As Savannah Guthrie grilled Donald Trump on QAnon at Trump’s town hall event, he did his usual lying and dodging and then whined to Guthrie about Antifa and asked her: “Why aren’t you asking Joe Biden questions about, why doesn’t he condemn Antifa?”
Let’s settle this. Joe Biden does not have to denounce Antifa. He’s done so, anyway, but even if he hadn’t, he has utterly no responsibility to do so, and since this appears to be an attack line Trump might amp up in these waning days, it’s important for people to understand why.

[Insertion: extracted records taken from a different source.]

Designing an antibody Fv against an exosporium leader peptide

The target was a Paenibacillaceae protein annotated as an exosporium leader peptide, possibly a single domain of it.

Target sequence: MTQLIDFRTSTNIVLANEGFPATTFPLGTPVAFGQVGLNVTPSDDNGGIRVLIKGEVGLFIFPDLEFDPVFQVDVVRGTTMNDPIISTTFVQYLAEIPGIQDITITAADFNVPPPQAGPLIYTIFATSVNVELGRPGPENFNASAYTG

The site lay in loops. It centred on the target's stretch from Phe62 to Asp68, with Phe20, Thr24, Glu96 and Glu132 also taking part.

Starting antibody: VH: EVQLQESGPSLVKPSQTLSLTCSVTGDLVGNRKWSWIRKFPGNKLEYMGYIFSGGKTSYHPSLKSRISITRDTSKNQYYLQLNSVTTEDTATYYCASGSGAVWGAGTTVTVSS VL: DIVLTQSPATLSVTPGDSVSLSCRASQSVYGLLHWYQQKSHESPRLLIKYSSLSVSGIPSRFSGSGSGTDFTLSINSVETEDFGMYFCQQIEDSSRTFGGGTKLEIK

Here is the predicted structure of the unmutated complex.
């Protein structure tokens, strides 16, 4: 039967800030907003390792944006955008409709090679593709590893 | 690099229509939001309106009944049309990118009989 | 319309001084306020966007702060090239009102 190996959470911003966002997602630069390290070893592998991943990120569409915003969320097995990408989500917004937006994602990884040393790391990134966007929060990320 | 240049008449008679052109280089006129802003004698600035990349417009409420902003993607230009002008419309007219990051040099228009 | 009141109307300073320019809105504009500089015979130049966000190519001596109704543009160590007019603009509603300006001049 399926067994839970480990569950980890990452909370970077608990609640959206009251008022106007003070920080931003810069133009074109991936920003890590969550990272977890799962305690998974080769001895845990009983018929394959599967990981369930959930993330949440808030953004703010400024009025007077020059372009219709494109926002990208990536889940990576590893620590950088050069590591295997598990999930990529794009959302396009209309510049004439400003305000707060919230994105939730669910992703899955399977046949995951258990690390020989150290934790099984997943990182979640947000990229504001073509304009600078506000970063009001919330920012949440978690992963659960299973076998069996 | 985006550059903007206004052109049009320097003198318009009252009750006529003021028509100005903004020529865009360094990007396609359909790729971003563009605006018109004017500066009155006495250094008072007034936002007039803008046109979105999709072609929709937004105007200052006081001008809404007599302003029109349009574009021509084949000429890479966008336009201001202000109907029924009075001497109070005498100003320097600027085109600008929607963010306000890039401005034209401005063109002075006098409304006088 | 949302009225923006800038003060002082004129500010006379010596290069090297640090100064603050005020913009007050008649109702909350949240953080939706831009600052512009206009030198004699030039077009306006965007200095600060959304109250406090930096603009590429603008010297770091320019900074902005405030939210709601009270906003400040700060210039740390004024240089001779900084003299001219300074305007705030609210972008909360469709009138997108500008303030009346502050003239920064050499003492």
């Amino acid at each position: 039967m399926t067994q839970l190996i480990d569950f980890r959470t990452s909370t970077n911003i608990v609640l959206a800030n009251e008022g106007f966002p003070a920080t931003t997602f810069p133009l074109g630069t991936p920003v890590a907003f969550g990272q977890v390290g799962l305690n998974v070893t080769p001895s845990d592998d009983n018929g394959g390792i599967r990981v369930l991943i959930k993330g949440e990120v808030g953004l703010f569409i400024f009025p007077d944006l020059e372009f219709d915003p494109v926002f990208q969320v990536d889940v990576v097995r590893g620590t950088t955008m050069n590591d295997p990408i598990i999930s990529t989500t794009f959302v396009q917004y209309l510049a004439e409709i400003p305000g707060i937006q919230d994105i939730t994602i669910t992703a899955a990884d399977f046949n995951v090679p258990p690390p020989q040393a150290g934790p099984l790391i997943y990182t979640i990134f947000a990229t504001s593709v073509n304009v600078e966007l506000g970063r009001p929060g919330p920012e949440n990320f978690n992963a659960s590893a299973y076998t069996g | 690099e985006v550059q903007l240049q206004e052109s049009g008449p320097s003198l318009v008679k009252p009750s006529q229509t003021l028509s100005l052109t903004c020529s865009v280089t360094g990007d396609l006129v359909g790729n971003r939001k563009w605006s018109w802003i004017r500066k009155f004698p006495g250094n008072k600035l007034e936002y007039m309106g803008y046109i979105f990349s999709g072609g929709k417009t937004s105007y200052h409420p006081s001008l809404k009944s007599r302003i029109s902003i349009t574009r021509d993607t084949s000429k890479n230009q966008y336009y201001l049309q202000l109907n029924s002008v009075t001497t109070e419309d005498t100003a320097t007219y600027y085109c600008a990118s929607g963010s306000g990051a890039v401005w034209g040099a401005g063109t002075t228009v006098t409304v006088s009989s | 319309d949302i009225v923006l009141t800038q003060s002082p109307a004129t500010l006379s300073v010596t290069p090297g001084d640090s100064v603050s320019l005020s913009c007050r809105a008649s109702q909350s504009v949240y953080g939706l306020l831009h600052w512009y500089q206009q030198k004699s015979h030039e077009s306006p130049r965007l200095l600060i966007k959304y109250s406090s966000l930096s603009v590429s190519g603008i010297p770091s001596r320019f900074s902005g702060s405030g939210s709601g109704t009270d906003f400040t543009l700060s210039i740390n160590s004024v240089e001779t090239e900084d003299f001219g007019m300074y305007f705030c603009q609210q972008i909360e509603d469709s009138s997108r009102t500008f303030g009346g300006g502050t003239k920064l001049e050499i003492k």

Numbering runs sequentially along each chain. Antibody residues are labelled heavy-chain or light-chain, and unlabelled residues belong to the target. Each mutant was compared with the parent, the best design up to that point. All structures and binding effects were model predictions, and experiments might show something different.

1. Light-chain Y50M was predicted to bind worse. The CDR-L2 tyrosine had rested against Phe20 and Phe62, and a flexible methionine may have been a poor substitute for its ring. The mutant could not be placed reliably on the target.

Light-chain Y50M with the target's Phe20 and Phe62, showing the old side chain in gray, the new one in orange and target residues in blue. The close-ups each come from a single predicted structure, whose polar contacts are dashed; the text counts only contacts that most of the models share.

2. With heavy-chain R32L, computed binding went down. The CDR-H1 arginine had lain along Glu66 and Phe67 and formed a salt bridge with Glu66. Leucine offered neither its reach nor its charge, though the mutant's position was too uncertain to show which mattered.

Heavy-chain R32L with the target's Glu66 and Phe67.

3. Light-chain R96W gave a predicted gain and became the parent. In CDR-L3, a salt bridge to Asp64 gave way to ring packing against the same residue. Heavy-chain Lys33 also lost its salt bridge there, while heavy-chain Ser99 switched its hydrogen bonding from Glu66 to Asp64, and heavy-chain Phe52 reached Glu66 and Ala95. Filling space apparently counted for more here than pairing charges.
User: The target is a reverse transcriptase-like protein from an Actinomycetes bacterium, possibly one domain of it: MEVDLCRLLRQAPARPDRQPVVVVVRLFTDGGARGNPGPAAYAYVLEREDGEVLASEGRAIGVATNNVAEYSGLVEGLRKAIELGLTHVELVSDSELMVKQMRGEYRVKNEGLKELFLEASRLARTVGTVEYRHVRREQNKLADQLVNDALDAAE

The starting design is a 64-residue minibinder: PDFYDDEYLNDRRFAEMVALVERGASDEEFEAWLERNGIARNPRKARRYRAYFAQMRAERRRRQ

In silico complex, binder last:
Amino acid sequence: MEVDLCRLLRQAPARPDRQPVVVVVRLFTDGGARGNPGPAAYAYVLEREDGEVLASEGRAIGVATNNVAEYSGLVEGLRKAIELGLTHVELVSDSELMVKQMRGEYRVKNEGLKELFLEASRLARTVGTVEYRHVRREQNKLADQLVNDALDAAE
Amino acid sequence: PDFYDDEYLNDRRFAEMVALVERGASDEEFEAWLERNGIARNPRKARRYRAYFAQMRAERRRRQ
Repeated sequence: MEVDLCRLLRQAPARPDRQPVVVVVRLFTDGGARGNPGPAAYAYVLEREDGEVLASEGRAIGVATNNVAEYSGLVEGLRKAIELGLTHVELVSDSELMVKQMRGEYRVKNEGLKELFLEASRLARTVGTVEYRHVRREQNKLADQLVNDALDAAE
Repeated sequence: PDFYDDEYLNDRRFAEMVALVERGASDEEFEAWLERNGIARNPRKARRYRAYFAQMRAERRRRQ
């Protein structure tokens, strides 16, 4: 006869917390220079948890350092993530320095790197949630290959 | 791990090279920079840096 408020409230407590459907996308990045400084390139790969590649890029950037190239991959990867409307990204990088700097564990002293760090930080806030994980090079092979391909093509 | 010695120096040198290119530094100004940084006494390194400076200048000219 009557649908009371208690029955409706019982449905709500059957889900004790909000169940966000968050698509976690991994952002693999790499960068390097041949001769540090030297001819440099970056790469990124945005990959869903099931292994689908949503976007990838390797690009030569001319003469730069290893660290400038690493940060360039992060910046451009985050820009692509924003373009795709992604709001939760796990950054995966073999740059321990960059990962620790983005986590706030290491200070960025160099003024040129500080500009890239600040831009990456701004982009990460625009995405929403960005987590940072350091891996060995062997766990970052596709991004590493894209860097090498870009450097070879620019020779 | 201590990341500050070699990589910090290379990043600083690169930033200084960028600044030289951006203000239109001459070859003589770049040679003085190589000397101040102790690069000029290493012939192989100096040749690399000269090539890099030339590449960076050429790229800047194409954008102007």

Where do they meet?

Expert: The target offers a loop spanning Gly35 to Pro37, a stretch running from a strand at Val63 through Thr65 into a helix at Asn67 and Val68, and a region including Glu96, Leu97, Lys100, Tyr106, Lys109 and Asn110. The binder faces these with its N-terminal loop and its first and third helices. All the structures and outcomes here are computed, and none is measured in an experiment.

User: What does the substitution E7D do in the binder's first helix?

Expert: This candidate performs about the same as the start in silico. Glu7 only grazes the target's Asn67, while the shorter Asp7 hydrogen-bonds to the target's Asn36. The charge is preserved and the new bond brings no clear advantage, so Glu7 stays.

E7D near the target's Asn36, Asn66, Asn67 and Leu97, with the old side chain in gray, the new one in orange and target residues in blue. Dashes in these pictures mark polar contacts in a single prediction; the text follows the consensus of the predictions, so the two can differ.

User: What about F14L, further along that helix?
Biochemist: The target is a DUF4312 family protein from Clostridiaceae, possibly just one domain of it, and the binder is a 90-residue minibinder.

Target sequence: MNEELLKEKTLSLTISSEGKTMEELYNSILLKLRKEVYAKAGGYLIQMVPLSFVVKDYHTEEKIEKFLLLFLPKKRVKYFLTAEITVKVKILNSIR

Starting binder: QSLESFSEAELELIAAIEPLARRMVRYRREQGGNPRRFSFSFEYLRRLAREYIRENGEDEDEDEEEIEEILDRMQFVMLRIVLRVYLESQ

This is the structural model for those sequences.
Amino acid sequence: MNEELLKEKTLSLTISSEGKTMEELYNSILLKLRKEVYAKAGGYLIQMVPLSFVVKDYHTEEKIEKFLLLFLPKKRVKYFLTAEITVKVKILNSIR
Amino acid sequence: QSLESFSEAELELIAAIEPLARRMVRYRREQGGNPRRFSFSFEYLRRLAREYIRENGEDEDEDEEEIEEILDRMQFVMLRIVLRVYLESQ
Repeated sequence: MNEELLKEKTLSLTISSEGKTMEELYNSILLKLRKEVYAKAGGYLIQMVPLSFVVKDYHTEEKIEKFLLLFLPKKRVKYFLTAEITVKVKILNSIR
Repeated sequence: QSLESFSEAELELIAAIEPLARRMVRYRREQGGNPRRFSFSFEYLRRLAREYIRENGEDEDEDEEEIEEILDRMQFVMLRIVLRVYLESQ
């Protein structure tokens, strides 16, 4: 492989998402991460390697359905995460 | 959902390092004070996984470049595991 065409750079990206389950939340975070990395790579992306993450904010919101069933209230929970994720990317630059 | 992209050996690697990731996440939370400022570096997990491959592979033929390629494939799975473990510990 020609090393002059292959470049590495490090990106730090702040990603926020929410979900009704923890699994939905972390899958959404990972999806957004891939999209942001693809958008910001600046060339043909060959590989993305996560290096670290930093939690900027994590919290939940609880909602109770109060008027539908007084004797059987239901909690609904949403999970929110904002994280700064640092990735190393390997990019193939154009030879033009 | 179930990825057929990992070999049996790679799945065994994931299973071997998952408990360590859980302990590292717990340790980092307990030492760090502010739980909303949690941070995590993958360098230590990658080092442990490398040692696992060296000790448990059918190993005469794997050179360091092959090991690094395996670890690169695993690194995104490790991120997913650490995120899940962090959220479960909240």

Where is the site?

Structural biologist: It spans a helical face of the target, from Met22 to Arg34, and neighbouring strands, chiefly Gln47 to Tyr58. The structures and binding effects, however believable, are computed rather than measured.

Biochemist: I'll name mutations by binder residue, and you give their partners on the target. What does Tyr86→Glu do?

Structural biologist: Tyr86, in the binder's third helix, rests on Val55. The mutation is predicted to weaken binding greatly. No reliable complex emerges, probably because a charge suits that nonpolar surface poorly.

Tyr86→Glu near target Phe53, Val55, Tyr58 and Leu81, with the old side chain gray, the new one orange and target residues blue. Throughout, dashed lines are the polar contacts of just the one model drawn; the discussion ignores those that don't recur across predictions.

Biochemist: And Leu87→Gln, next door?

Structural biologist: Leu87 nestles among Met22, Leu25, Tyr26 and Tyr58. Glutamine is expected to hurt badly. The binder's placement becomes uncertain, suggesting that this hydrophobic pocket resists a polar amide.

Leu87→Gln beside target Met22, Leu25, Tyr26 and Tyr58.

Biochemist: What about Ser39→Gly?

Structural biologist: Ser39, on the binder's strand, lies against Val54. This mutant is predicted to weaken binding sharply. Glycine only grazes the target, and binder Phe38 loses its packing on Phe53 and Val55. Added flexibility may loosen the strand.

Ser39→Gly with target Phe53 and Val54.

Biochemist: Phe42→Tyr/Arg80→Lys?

It’s important because it probably sounds to your average person like a fair equivalence. Okay. Trump has to denounce Proud Boys on the right. Fair enough. So Biden should also denounce Antifa on the left. Makes sense. Actually it doesn’t—and this is the kind of ideological sleight of hand the right pulls all time.
Why doesn’t Biden have to denounce Antifa? It’s very simple. Antifa doesn’t support him. Antifa, as you probably know, is not an organized, top-down outfit with a clear hierarchy. It’s a loose confederation of mostly far-left groups that believe left-wing violence is justified against racist and fascist groups on the right that use violence. They’re also, generally speaking, against capitalism and against police forces and what they’d call the violence of the state.
They don’t support Joe Biden. They don’t support the Democratic Party. Lots of of them can barely stand Bernie Sanders. For the most part, Antifa activists are on the far left. The far left despises the Democratic Party. In fact, people on the far left often hate the Democrats more than they hate the Republicans in this country, for the simple reason that the Democrats are part of a system that they fundamentally oppose and believe should be destroyed, and the Democrats, who make nice promises and talk pretty about race and justice and so on, are the smiling, benign face of a corrupt, violent system and are therefore more insidious than Republicans, who at least are honest about the inherently racist, oppressive nature of the system.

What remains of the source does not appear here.